Bush-Clinton, un match

Quelques remarques sur le relativisme culturel

 

 

 

 

L’affaire Clinton avait été pour moi l’occasion d’une intéressante comparaison de relativisme culturel. Il semble que ce que les citoyens des Etats-Unis ont le plus reproché à Bill Clinton, ce n’est pas le caractère profondément dégoûtant de ses activités extra-conjugales et extra-génitales avec Monica, ni qu’il ait utilisé son lieu de travail pour se livrer à ces activités répréhensibles, ni qu’il n’ait pas eu la courtoisie de refuser de jouir de l’avantage que lui procurait son prestige et son autorité auprès d’une jeune stagiaire innocente, ni non plus qu’il n’ait pas eu la prudence d’échapper à une liaison qui eût pu être dangereuse pour l’Etat s’il s’était trouvé que Monica fût une Mata-Hari moderne.
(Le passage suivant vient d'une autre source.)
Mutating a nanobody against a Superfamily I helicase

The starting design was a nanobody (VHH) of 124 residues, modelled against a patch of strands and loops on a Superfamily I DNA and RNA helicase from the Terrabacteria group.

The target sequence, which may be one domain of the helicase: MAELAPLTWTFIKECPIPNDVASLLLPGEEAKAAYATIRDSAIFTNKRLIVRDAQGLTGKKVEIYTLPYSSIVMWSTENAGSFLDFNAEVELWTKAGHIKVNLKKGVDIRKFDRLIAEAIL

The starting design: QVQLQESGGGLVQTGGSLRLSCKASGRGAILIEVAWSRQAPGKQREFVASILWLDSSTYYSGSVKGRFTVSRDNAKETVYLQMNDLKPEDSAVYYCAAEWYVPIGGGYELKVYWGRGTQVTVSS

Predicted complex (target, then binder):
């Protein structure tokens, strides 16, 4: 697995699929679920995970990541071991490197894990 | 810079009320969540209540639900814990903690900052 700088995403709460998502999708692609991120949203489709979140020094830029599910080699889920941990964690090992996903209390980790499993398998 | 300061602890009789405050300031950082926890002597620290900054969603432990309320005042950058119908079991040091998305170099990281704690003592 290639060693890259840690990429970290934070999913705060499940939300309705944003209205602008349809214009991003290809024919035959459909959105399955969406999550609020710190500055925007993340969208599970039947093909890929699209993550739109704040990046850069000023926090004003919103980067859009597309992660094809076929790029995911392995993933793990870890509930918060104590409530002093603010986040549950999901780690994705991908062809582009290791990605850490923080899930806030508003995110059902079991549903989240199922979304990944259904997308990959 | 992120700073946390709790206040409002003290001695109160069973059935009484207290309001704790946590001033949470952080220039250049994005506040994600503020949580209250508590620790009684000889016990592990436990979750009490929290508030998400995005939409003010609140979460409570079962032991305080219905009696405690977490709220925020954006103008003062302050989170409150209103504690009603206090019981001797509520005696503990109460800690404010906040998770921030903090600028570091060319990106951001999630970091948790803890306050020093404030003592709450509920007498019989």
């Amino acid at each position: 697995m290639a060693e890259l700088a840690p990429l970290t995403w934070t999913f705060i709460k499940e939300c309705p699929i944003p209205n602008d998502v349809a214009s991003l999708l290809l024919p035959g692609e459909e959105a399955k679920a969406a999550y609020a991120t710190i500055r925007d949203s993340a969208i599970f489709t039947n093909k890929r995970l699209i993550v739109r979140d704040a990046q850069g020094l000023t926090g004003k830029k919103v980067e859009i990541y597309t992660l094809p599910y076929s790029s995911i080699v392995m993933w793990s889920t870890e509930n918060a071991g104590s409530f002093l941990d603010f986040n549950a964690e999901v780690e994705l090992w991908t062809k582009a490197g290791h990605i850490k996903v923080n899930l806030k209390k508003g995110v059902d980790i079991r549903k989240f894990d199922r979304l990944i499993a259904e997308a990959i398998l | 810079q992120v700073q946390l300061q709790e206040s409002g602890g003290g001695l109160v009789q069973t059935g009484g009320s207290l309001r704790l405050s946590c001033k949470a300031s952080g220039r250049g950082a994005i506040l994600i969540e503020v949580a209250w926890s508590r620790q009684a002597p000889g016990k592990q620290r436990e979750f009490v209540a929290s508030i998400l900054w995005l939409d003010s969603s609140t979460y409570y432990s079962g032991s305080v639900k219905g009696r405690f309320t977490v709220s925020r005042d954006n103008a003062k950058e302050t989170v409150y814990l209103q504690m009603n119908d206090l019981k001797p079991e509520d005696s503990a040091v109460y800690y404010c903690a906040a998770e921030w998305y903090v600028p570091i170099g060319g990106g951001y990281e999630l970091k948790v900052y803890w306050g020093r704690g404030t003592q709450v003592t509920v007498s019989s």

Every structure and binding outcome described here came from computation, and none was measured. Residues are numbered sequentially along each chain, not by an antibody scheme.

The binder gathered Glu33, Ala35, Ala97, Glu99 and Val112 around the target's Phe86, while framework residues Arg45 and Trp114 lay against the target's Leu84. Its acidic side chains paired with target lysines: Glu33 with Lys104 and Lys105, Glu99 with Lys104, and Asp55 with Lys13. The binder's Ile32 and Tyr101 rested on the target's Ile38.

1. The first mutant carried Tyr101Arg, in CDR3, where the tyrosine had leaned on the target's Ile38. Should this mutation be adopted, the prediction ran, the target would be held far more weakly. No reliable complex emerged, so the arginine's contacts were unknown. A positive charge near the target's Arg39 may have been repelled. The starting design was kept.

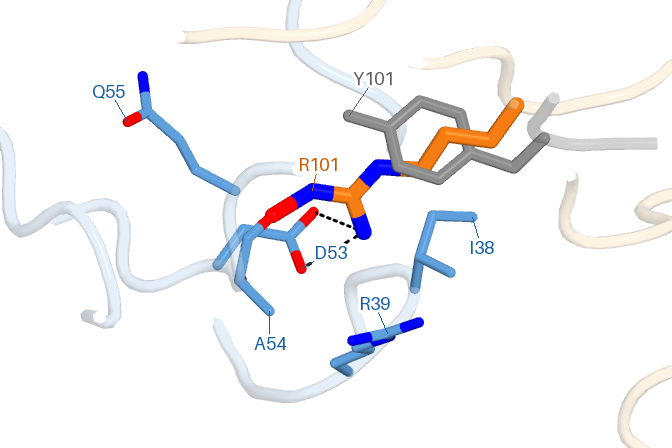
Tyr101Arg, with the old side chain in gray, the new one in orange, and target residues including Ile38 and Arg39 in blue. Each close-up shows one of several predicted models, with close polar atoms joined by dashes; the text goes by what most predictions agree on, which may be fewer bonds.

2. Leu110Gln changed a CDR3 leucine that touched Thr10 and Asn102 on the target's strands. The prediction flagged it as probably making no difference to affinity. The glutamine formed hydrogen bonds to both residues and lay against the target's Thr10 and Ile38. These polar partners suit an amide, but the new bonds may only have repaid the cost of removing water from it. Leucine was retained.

Non, rien de tout cela ne semblait vraiment avoir choqué les Américains. Ce qui les a choqués, c’est qu’il ait menti. Menti à sa femme d’abord, puis à la nation toute entière. L’ordre des valeurs de cette peuplade lointaine n’était pas le même que le mien. Pour moi, le mensonge est condamnable essentiellement en fonction de son objet et de son motif. Je ne suis pas kantien sur ce point, comme sur beaucoup d’autres d’ailleurs.

 

L’affaire d’Irak m’avait donné une autre leçon de relativisme culturel. Les autorités américaines ne cessaient de prétendre « avoir de sérieuses raisons de ne pas être convaincues » que les armes de destruction massive de Saddam étaient toutes détruites et même « avoir de sérieuses raisons de croire » que de nouvelles avaient été construites. Traduites du curieux mélange de positivisme et de pragmatisme qui sert d’épistémologie courante dans les élites américaines, cela correspondait à une affirmation que ces armes existaient. Il me semblait qu’en logique ordinaire, cela signifiait seulement qu’on avait des doutes sur l’existence ou non de ces armes. Mais j’avais compris que pour ces gens « douter que non A » revenait à « affirmer A », mais de façon polie. Bon. J’avais été, je l’avoue, presque convaincu de la validité de cet argument des va-t-en-guerre.

 

Mais il semble maintenant avéré qu’il ne s’agissait pas d’une simple erreur d’appréciation des rapports entre vérité, certitude et probabilité, mais, beaucoup plus simplement, d’un mensonge. C’est donc mon troisième choc de relativisme culturel, car il semble que de l’autre côté de l’Atlantique, ce mensonge-ci soit  moins grave que le mensonge de Clinton sur ses relations avec Monica. Pourtant, j’avais cru que tout mensonge était en soi condamnable, par principe, quelle qu’en fût la taille, l’intention et l’objet. Eh bien non. Un mensonge qui coûte la vie de milliers de personnes est moins grave qu’un autre qui coûte une scène de ménage. Peut-être est-ce la cause que ces mensonges servent respectivement ? Je suis très perplexe.